Wearable vibrotactile stimulation for upper extremity rehabilitation in chronic stroke: clinical feasibility trial using the VTS Glove.

OBJECTIVE: Evaluate the feasibility and potential impacts on hand function using a wearable stimulation device (the VTS Glove) which provides mechanical, vibratory input to the affected limb of chronic stroke survivors. METHODS: A double-blind, randomized, controlled feasibility study including sixteen chronic stroke survivors (mean age: 54; 1-13 years post-stroke) with diminished movement and tactile perception in their affected hand. Participants were given a wearable device to take home and asked to wear it for three hours daily over eight weeks.
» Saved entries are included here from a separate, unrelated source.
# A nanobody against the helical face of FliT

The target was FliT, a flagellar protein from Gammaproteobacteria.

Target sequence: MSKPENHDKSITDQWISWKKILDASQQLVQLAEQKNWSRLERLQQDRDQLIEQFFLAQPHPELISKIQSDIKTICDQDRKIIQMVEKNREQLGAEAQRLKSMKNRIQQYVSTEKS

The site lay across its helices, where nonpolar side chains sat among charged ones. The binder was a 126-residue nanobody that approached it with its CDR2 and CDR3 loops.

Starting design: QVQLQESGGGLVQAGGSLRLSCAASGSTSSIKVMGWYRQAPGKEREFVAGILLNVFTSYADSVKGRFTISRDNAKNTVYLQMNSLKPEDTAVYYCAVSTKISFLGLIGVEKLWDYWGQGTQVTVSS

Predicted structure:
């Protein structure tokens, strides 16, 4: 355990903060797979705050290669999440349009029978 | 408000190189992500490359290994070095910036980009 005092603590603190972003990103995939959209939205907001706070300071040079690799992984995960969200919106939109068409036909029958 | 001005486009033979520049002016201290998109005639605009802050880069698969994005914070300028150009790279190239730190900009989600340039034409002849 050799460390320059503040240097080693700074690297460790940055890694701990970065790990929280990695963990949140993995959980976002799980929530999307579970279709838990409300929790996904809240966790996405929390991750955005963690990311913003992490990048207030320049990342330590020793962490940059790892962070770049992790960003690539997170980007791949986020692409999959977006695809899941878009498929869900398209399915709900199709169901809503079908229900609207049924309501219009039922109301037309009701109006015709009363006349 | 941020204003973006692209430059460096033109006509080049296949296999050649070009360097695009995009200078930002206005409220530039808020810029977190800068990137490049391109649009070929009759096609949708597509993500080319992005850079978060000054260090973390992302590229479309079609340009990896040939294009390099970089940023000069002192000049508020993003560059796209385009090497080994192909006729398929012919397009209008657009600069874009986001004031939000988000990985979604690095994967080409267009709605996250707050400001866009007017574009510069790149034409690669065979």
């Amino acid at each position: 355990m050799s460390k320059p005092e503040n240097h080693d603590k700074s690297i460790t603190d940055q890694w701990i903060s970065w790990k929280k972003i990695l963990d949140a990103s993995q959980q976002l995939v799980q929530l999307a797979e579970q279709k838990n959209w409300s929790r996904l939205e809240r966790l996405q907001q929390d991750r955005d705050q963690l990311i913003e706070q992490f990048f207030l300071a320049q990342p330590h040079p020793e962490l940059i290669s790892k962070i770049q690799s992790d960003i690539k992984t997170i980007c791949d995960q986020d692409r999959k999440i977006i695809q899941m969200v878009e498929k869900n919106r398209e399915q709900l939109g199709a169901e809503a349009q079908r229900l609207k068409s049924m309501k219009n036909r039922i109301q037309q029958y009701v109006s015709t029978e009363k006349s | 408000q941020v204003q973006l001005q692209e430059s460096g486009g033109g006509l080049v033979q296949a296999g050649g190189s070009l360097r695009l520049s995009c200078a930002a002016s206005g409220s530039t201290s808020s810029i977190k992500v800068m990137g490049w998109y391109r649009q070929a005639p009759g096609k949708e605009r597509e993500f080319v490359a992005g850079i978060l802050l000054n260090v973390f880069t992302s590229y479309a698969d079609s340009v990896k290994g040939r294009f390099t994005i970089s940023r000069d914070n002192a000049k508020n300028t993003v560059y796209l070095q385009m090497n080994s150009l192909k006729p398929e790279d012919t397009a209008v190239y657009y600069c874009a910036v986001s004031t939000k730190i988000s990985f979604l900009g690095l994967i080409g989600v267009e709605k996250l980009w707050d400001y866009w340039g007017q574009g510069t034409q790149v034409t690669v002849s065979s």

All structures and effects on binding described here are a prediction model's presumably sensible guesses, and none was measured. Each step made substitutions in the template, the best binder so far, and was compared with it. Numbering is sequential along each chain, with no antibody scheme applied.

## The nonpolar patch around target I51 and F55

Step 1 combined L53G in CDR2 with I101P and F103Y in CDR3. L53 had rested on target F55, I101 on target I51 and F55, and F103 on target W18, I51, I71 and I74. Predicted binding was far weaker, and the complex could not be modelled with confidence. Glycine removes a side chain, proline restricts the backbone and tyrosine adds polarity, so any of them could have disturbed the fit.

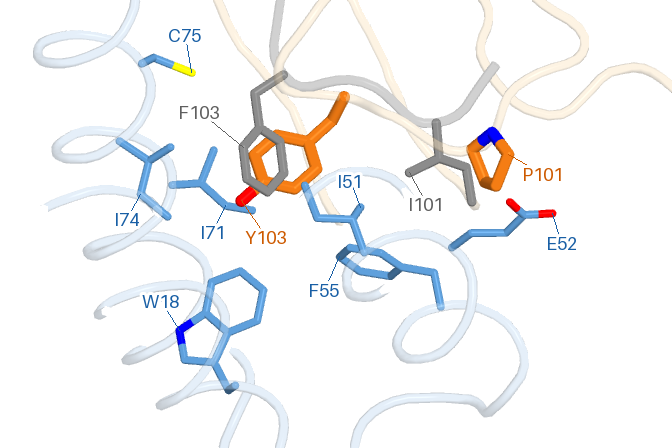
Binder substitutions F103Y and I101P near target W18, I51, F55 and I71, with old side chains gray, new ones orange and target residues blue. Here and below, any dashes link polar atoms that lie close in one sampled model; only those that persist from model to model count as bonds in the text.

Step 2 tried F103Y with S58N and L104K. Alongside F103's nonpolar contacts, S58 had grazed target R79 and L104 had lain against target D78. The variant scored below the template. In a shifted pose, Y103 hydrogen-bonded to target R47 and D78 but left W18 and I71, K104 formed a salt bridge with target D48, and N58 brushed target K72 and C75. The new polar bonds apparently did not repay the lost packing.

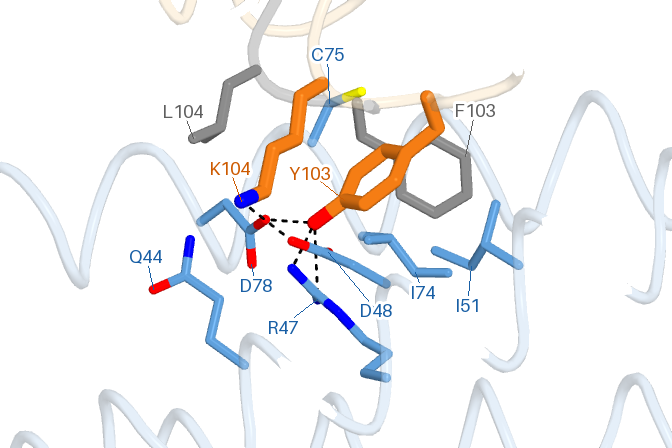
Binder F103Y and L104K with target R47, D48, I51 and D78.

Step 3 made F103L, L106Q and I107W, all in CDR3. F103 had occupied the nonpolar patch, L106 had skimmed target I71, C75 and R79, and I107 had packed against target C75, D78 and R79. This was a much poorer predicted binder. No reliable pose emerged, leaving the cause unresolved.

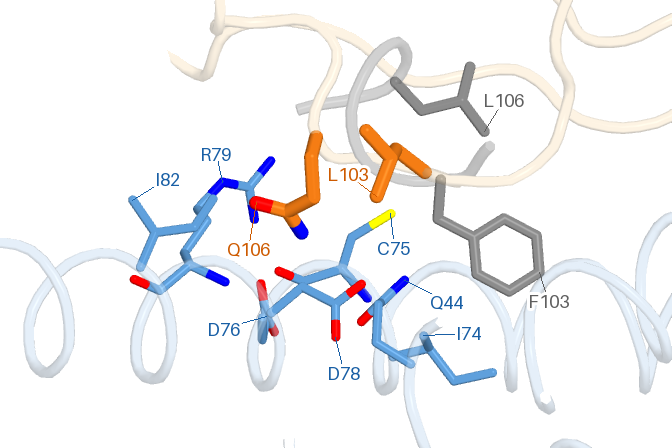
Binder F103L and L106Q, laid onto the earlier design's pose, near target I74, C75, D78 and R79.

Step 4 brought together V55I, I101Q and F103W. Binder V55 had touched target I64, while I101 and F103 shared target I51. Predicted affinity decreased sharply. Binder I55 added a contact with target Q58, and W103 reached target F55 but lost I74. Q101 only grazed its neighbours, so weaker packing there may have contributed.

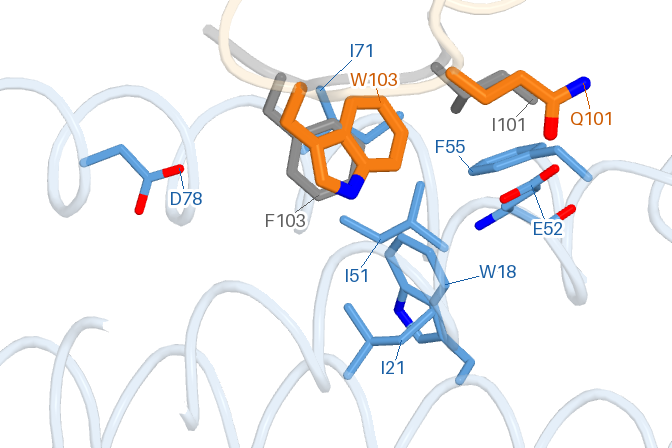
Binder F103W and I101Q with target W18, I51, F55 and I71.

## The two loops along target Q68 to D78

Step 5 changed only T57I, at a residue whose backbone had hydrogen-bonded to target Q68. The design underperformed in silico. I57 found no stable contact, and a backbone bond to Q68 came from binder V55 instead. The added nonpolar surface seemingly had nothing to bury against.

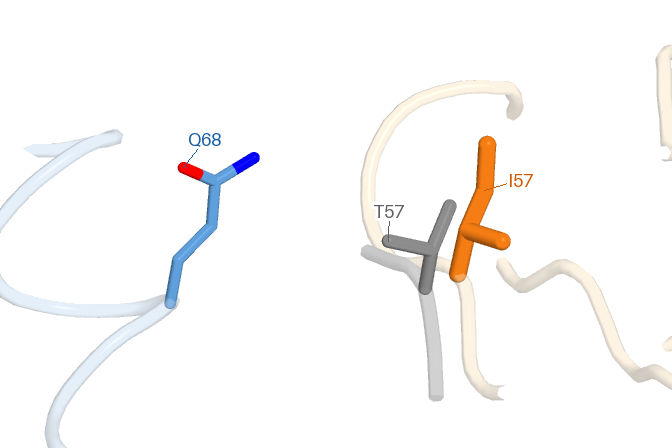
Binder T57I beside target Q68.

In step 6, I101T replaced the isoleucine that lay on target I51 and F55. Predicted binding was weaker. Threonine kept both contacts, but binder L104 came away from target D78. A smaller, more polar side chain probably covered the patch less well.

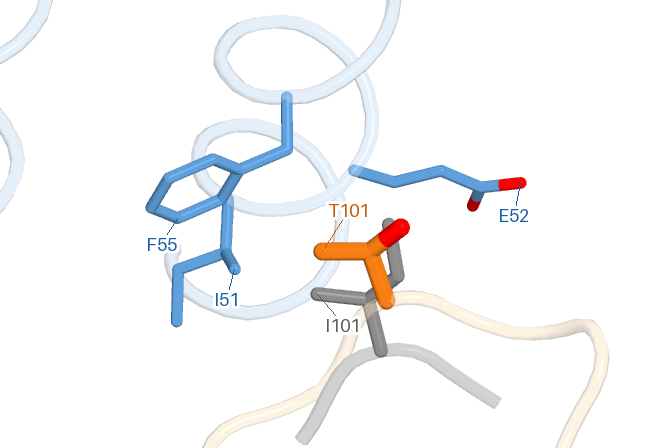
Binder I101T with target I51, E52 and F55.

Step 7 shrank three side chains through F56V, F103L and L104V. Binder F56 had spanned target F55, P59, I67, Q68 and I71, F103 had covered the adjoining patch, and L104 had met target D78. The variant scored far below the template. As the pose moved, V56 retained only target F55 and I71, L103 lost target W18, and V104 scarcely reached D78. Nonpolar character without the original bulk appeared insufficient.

The device intervention was either (1) the VTS Glove, which provided vibrotactile stimulation to the hand, or (2) an identical glove with vibration disabled. Participants were randomly assigned to each condition. Hand and arm function were measured weekly at home and in local physical therapy clinics. RESULTS: Participants using the VTS Glove showed significantly improved Semmes-Weinstein monofilament exam results, reduction in Modified Ashworth measures in the fingers, and some increased voluntary finger flexion, elbow and shoulder range of motion. CONCLUSIONS: Vibrotactile stimulation applied to the disabled limb may impact tactile perception, tone and spasticity, and voluntary range of motion. Wearable devices allow extended application and study of stimulation methods outside of a clinical setting.